聽到這些話,天河劍派的人終於明白,袁浩口中的訴苦大會是什麼意思了。
那些長老們紛紛色變,感覺到大事不妙。而底層弟子們盡皆心動了,多年來,他們沒少被那些高層們壓迫剝削,日夜做夢都要向那些高層報仇的不在少數,只是沒有人敢真的實行。
現在,復興軍竟然宣稱能夠爲他們主持公道,頓時,大部分底層弟子都動搖了,對那些高層們的多年隱忍開始消散。
“原來這就是訴苦大會。”
“我有冤屈要申訴。”
“我也有!”
開始一個人發聲,雖然,訴苦的人越來越多,憤怒的聲音蓋滿了廣場。
“不要急,今天一個個來,今天和這些人算總賬!”
袁浩見到這一幕,臉上露出滿意的笑容,隨即,點到那些底層弟子中的一個臉色蒼白的青年:“你受過什麼冤屈?在大家面前說出來吧。”
看到這人出來,長老當中的一個,頓時臉色難看起來。
那臉色蒼白的青年雙眼血紅:“大人,小人名叫蕭淼...”
原來這個蕭淼三年前曾經是宗門天才,和一位青梅竹馬有婚約在身,受到一衆同門的敬仰。
豈料三年前的一天突遭橫禍,他被六長老陷害,丹田被廢,從此之後,人生一落千丈,不僅從此人人鄙夷,連未婚妻都下達退婚書羞辱於他。
“原來如此,你也是可憐。”
袁浩同情的望了蕭淼一眼,隨即目光一沉:“把六長老綁起來。”
“可惡,你們這羣短毛賊欺人太甚,我和你們拼了!”
長老當中,那六長老臉色猙獰,對着那幾個要制住他的復興軍直接發難,“嗆”利劍出鞘,劍光凌厲無邊,襲殺向復興軍。
復興軍中,一個板寸頭的軍官目光一沉,十丈開外,身形一竄而至,所過之處,氣爆連連,所有的劍光都被板寸頭軍官身上的氣勁衝散,隨後對着六長老的額頭一掌壓下,有如泰山壓頂。
“啊!”
肉掌未至,六長老就不堪那股恐怖的壓力,發出一聲慘叫,雙腿跪倒在地,臉色驚恐無比。
砰的一聲,板寸頭軍官掌心落在六長老的頭頂,六長老一身功力全部潰散,丹田破碎。
“我的內力!”六長老綻下血淚,難以置信的睜大了雙眼,一臉煞白。
“綁起來。

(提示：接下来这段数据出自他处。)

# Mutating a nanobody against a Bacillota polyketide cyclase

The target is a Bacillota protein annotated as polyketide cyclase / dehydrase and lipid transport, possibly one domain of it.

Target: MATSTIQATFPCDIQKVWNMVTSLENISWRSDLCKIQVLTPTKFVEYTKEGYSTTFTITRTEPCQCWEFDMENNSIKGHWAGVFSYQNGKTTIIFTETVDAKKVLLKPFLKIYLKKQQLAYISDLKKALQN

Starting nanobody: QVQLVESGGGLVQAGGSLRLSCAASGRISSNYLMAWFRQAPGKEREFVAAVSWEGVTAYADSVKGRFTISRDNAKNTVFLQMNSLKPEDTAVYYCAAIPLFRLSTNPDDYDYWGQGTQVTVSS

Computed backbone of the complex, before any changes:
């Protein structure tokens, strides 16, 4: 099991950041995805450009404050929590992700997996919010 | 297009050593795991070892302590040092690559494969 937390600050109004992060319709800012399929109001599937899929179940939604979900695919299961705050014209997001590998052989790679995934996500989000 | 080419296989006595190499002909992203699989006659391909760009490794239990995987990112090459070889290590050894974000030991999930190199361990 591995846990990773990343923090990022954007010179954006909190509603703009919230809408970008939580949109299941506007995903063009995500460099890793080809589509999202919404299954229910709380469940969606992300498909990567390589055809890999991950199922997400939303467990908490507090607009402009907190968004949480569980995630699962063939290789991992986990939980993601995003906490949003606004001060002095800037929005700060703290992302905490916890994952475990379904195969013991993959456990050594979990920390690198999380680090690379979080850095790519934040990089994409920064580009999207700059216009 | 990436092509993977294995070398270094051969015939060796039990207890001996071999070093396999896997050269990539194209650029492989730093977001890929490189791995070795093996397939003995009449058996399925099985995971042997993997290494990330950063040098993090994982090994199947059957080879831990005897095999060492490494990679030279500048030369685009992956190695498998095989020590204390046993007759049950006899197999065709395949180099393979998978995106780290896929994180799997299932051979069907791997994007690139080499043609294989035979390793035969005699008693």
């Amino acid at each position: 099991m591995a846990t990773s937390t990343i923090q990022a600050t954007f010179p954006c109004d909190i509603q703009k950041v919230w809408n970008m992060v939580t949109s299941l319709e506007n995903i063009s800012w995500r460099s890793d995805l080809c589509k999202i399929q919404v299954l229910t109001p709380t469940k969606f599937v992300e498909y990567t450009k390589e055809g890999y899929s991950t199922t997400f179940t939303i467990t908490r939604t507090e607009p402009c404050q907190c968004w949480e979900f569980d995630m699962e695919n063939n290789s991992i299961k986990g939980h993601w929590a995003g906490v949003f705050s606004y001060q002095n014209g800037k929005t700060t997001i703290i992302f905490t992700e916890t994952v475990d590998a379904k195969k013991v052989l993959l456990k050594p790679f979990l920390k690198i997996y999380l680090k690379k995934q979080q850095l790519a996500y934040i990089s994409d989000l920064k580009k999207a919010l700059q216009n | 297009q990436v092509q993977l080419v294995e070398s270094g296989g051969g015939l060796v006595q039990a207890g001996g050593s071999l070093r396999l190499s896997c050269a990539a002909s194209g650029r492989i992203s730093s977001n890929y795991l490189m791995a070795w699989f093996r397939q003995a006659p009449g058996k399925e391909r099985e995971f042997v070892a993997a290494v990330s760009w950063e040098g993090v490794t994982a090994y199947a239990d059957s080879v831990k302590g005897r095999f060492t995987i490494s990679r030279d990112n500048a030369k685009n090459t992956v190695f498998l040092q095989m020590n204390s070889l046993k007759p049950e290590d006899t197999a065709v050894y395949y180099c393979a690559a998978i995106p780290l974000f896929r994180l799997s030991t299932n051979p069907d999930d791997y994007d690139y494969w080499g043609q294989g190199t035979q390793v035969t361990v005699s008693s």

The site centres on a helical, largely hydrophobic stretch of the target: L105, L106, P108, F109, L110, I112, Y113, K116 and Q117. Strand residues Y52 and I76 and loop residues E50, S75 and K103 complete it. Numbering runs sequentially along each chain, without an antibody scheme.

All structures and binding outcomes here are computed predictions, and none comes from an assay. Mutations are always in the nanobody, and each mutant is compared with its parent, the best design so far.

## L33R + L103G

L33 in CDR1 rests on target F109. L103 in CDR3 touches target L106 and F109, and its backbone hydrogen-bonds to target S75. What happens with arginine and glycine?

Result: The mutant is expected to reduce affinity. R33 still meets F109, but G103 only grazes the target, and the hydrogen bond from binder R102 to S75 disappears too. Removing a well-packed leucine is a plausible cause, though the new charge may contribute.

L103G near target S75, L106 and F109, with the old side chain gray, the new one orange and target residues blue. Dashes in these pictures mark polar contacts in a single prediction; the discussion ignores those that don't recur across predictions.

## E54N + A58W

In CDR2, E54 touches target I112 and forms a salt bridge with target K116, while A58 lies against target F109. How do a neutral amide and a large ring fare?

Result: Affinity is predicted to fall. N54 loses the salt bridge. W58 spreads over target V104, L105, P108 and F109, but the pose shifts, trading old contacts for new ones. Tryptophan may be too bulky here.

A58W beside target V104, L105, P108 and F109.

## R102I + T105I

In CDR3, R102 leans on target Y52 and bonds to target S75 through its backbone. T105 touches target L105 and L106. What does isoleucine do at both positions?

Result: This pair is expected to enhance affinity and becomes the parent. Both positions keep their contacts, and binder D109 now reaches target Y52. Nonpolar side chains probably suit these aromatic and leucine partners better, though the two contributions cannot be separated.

”那板寸頭軍官冷冷的吐出三個字。
立時,那幾名復興軍如虎狼般毫不客氣的把六長老拖向木樁前,不顧他的傷勢,將他綁的死死的。
“再敢反抗,這就是下場!”
板寸頭軍官目光冷漠的掃過一衆長老,隨後,走到袁浩的身後去。
“又是一名天位強者!”
馮明軒吞了吞口水,心中原本也準備反抗的心思頓時煙消雲散。
那些長老們見到六長老的下場更是不堪,面若死灰。
袁浩對那板寸頭軍官點了點頭,隨後道:“訴苦大會繼續!”
有了之前的榜樣,那些底層弟子們再也不在害怕,新仇舊恨加在一起,紛紛搶着將他們所受過的冤屈揭發出來。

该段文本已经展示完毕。